We’ve finally embarked for Antarctica! We had a few hiccups regarding supplied that put us behind by quite a bit, but now we’re on the way (see above image). Next stop, Palmer Station! It’s a four-day journey across the Drake and it is already proving to be full of surprises. Last night, just after embarking, a pod of dolphins were sighted. Today, members of our group saw Magellanic penguins (see below image), Minke whales, and plenty of large seabirds including albatross. We were even able to spot some ctenophores (comb jellies), which are abundant in these waters.

I couldn’t be more excited to be a part of this expedition.

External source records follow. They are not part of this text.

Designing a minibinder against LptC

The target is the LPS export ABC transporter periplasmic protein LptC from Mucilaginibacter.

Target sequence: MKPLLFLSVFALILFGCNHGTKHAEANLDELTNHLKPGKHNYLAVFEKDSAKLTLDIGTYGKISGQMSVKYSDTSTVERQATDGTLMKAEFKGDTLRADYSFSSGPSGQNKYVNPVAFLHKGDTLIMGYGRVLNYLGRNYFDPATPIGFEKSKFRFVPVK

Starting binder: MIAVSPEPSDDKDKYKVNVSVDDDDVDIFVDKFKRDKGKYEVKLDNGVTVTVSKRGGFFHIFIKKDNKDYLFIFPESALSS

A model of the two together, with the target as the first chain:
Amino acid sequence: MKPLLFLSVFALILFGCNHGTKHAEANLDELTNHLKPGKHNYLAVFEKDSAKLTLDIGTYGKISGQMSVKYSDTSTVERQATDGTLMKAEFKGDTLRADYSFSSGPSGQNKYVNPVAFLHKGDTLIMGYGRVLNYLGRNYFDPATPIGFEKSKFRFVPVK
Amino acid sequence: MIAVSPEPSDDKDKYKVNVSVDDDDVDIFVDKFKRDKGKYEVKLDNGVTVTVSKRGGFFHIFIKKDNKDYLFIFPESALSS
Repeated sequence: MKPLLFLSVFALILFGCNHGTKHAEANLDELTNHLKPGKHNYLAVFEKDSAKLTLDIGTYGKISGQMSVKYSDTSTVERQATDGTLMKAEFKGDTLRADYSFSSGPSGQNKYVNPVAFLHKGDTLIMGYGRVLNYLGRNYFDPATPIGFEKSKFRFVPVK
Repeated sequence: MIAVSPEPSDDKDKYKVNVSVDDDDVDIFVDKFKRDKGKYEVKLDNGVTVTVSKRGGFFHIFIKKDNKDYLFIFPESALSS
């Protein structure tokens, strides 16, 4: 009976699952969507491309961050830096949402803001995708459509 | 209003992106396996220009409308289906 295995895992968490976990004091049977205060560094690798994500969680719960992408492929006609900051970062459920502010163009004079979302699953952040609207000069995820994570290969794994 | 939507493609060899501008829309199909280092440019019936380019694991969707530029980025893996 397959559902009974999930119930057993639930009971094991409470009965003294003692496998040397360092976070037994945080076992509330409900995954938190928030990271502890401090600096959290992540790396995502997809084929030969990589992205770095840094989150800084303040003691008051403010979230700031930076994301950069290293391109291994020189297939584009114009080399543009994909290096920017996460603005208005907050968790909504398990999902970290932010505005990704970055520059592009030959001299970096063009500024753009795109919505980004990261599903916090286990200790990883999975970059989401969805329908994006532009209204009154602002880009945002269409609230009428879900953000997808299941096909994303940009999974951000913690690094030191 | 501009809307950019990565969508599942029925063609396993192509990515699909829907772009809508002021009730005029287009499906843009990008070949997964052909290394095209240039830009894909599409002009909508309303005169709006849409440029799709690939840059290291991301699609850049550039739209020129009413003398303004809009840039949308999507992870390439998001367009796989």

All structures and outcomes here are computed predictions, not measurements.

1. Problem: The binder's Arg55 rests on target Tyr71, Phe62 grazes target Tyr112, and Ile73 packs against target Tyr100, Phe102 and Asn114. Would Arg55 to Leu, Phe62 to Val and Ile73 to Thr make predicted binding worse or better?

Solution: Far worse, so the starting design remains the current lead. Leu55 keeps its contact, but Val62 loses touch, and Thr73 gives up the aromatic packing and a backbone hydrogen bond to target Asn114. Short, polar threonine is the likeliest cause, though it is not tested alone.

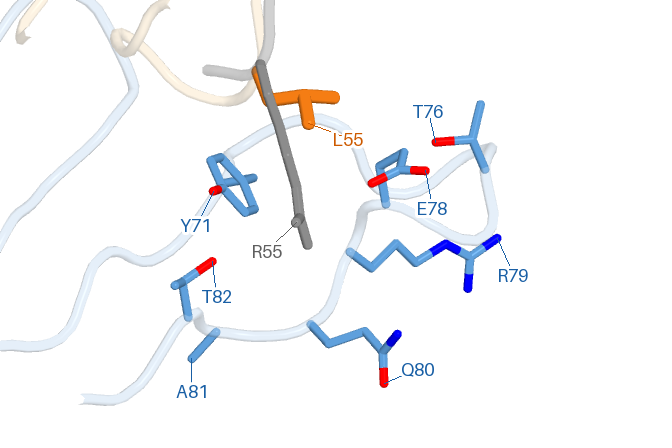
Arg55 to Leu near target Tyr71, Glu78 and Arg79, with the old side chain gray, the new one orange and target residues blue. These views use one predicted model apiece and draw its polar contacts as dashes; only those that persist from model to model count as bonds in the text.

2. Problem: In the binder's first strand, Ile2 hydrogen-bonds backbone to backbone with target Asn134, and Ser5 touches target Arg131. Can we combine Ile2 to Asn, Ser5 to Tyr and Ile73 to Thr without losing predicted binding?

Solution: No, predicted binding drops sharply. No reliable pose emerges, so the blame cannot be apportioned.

Since I was a kid, I’ve enjoyed being on the water. My parents liked scuba diving and boating and they instilled that love of the water in me. I would’ve never guessed that I would be on a boat this size heading for one of the most remote locations in the world. Depending upon the ice, we might even be visiting locations that no other person has been before. This is a once in a lifetime opportunity and I intend to make the most of it.

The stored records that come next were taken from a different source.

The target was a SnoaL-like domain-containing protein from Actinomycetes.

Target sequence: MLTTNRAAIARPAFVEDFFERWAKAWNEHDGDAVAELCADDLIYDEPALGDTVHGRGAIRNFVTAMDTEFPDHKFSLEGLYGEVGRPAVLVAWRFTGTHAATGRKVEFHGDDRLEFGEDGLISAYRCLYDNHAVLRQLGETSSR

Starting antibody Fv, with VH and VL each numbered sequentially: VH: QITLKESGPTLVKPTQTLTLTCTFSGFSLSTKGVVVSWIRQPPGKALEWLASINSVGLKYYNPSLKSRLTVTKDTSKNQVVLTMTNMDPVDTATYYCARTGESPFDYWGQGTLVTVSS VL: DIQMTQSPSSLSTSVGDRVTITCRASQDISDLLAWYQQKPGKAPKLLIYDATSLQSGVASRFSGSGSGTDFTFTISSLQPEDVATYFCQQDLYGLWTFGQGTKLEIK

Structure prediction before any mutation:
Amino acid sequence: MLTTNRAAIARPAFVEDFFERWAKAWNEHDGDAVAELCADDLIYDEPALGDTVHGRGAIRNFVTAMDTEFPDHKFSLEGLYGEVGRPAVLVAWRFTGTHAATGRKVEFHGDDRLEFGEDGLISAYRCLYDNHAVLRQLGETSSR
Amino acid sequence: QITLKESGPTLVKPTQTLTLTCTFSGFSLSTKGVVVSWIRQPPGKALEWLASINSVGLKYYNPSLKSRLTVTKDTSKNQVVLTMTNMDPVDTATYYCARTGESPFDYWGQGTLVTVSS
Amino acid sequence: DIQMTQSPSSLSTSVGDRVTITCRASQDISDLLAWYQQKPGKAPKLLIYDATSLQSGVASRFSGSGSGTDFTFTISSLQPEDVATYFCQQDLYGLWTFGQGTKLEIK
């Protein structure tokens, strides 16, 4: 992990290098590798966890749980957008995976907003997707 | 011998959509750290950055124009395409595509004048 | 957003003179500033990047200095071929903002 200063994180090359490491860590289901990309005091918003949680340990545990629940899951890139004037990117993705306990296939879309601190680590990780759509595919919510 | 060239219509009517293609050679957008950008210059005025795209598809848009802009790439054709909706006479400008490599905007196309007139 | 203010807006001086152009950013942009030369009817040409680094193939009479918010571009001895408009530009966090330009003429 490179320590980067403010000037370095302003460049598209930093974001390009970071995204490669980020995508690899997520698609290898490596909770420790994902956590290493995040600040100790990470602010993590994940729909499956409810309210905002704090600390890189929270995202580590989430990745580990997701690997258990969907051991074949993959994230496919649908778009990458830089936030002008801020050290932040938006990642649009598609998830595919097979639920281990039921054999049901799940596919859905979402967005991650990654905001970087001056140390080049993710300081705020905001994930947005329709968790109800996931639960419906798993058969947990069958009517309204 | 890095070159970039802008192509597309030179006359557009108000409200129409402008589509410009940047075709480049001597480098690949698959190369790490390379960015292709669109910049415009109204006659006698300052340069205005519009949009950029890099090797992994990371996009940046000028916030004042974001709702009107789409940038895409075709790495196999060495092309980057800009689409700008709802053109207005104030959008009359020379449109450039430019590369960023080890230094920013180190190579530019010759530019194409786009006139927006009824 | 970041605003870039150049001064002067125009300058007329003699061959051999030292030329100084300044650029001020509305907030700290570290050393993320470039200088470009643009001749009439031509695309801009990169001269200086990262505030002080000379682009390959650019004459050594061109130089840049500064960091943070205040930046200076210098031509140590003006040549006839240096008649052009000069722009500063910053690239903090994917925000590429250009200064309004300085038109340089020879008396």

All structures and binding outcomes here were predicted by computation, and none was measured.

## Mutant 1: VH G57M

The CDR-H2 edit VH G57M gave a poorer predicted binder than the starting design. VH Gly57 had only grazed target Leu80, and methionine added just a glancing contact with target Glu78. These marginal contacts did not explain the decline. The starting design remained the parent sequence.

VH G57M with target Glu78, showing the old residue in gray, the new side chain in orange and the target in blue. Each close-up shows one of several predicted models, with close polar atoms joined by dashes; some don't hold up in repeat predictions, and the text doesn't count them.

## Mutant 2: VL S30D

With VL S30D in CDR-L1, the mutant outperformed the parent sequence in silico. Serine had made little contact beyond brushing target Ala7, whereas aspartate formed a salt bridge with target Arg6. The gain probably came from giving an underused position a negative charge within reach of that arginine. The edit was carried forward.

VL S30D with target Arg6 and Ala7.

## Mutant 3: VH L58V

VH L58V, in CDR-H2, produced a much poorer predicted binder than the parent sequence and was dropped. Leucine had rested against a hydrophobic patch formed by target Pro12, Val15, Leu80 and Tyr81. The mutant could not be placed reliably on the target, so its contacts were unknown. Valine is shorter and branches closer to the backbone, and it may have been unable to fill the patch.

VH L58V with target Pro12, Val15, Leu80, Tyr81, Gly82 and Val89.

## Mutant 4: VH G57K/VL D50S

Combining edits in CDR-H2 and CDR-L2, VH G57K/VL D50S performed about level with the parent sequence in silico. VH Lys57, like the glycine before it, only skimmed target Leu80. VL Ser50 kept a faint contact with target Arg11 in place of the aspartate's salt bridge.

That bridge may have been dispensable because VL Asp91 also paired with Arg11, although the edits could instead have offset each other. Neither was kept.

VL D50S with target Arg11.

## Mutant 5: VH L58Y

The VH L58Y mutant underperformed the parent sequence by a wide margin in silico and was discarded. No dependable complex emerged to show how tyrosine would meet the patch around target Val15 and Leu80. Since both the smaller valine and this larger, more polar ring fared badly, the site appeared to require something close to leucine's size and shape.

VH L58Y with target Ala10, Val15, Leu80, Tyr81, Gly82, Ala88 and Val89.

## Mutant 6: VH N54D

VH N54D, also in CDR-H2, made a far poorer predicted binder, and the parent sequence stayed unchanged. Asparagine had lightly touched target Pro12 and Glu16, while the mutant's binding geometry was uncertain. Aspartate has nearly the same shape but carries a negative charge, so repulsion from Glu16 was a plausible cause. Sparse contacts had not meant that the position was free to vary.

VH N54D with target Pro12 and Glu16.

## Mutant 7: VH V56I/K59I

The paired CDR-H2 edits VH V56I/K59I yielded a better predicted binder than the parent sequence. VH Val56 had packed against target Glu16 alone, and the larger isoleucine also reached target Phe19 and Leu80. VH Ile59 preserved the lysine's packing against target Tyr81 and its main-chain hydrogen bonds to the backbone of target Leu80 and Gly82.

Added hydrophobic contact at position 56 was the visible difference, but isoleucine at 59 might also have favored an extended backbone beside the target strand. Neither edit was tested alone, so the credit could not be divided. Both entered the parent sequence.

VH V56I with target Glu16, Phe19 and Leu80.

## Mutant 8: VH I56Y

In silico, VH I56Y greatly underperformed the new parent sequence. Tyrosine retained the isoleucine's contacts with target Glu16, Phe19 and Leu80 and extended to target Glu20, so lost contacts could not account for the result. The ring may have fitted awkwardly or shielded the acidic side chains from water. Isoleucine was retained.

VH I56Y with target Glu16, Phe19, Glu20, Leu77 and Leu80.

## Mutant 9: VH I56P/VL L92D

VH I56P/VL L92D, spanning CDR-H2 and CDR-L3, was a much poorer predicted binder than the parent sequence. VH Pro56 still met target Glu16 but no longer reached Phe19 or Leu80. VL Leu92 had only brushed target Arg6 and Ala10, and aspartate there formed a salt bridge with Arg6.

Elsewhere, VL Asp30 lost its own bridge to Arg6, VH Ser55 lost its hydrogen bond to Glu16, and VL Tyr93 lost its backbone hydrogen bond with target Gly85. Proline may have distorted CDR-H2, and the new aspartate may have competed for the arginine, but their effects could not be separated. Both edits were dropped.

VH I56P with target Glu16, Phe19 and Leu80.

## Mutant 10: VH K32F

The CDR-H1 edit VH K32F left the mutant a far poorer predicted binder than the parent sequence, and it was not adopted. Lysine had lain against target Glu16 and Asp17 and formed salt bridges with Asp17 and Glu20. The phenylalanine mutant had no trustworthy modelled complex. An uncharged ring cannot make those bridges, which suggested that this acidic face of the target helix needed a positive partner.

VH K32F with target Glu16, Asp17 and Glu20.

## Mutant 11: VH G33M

Special shout out to all of Mrs. Plunkett’s classes. I hope y’all are having fun following along with our adventure.

Contributed by: Damian Waits, Graduate Researcher, Auburn University




22 Nov 2013 - Preparing to leave Punta Arenas, Chile

It is an honor to once again be a representative researcher from Auburn University on our current expedition to Antarctica.  While many of us (see above image) have been to the Southern Ocean before, some members of our group are on their first trip.  There is a ubiquitous feeling of excitement throughout the group to get underway.  While the city of Punta Arenas, Chile is quite beautiful, we now have the ship set up with our equipment and are ready to embark on our expedition.  In just a few hours we will be sailing down the Straights of Magellan, down the east coast of Argentina and then across the rough seas of the Drake Passage, ultimately reaching the Southern Ocean.  While the waters off Antarctica are quite beautiful, filled with charismatic megafauna (penguins, seals and whales), the rich invertebrate benthic biodiversity is truly the source of our excitement and the reason why we have traveled such large distances.

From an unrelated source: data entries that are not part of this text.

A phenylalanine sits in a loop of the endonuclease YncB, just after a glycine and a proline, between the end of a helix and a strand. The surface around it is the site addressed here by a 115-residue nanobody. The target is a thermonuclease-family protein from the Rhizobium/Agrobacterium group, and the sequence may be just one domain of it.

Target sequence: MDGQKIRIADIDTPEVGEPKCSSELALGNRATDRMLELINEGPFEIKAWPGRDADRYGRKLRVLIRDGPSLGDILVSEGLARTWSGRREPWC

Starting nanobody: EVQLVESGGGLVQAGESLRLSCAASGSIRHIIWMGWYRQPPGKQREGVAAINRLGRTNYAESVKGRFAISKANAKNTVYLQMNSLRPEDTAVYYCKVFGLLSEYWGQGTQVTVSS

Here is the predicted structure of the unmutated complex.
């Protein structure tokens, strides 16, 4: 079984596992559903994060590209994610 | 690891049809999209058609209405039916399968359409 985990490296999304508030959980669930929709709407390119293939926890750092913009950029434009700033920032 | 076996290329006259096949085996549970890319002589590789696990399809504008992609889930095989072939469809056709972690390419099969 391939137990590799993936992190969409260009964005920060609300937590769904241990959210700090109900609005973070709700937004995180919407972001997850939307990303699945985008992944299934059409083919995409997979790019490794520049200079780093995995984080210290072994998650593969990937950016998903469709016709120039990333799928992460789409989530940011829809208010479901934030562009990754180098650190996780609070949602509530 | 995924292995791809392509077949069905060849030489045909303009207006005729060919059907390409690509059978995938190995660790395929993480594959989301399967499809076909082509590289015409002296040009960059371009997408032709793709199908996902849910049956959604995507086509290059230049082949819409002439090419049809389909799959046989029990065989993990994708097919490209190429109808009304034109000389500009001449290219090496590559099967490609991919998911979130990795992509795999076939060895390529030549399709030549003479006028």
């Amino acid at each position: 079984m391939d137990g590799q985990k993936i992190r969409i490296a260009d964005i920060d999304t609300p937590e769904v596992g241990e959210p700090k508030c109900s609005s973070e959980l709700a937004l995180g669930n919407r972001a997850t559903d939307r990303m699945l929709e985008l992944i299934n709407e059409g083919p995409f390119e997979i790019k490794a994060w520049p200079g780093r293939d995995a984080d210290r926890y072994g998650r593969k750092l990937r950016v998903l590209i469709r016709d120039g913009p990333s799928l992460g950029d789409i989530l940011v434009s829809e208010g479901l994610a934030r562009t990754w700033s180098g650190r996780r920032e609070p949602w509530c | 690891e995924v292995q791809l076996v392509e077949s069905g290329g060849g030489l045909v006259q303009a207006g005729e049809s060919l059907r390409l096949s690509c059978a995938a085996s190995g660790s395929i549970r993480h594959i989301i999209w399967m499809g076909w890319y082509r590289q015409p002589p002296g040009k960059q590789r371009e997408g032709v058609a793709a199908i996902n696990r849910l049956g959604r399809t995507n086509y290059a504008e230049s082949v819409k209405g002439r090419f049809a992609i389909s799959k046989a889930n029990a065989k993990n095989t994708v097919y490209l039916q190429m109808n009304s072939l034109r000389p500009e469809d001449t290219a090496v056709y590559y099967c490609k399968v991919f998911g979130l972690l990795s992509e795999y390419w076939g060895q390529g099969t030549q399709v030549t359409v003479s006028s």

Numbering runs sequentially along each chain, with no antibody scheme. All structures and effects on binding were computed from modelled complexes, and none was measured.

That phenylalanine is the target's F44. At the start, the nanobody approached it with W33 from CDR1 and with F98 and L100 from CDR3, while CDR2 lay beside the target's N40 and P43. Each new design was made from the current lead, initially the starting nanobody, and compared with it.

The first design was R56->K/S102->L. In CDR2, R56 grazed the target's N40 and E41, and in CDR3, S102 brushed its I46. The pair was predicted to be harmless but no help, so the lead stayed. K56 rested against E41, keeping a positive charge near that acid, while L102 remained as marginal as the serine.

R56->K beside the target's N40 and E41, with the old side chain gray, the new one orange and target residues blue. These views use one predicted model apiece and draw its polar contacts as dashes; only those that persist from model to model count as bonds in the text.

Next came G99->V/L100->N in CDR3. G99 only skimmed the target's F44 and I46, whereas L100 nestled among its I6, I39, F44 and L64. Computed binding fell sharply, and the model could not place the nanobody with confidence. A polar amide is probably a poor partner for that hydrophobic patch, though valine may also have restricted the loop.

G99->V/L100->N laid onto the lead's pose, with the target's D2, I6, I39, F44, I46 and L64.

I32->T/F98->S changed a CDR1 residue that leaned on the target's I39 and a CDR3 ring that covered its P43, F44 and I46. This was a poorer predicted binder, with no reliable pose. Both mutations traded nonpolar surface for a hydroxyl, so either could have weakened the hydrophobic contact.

Our team is comprised of researchers (see below image) from multiple universities from all over the world with diverse research interests and specialties.  As a Ph.D. student, the samples that we will collect are imperative to my dissertation research.  However, due to the nature of collecting in Antarctica, my goals must be flexible.  While we all have specific organisms that we wish to collect (ophiuroids, also known as brittle stars, in my case), we need to be opportunistic in our research because there are no guarantees on what we will obtain or what new research opportunities may arise.  In many areas of the Southern Ocean, ophiuroids comprise a large percentage, or even majority, of the biomass in the area.  With ophiuroids comprising such a large component of the benthic ecosystem, our understanding of them is imperative, especially in understanding the impact of global warming on the benthic ecosystem.  For these reasons, my dissertation is focused on the phylogenetics and phylogeography of ophiuroids, starting with one of the more abundant species, Ophionotus victoriae.  While some of us will have to shift our focus to a new species due to insufficient collection of the target organism or opportunistically switch due to the abundant collections of a similar species, we can only speculate on what will happen during this expedition and for that reason, we are all brimming with excitement.

Contributed by: Matt Galaska, Ph.D. Student, Auburn University

Added note – Our departure has been delayed seven hours, but because we are waiting on essential supplies for Palmer Station to arrive via airplane. The late arrival of these items are lingering effects of the Government Shutdown and delays in supply lines.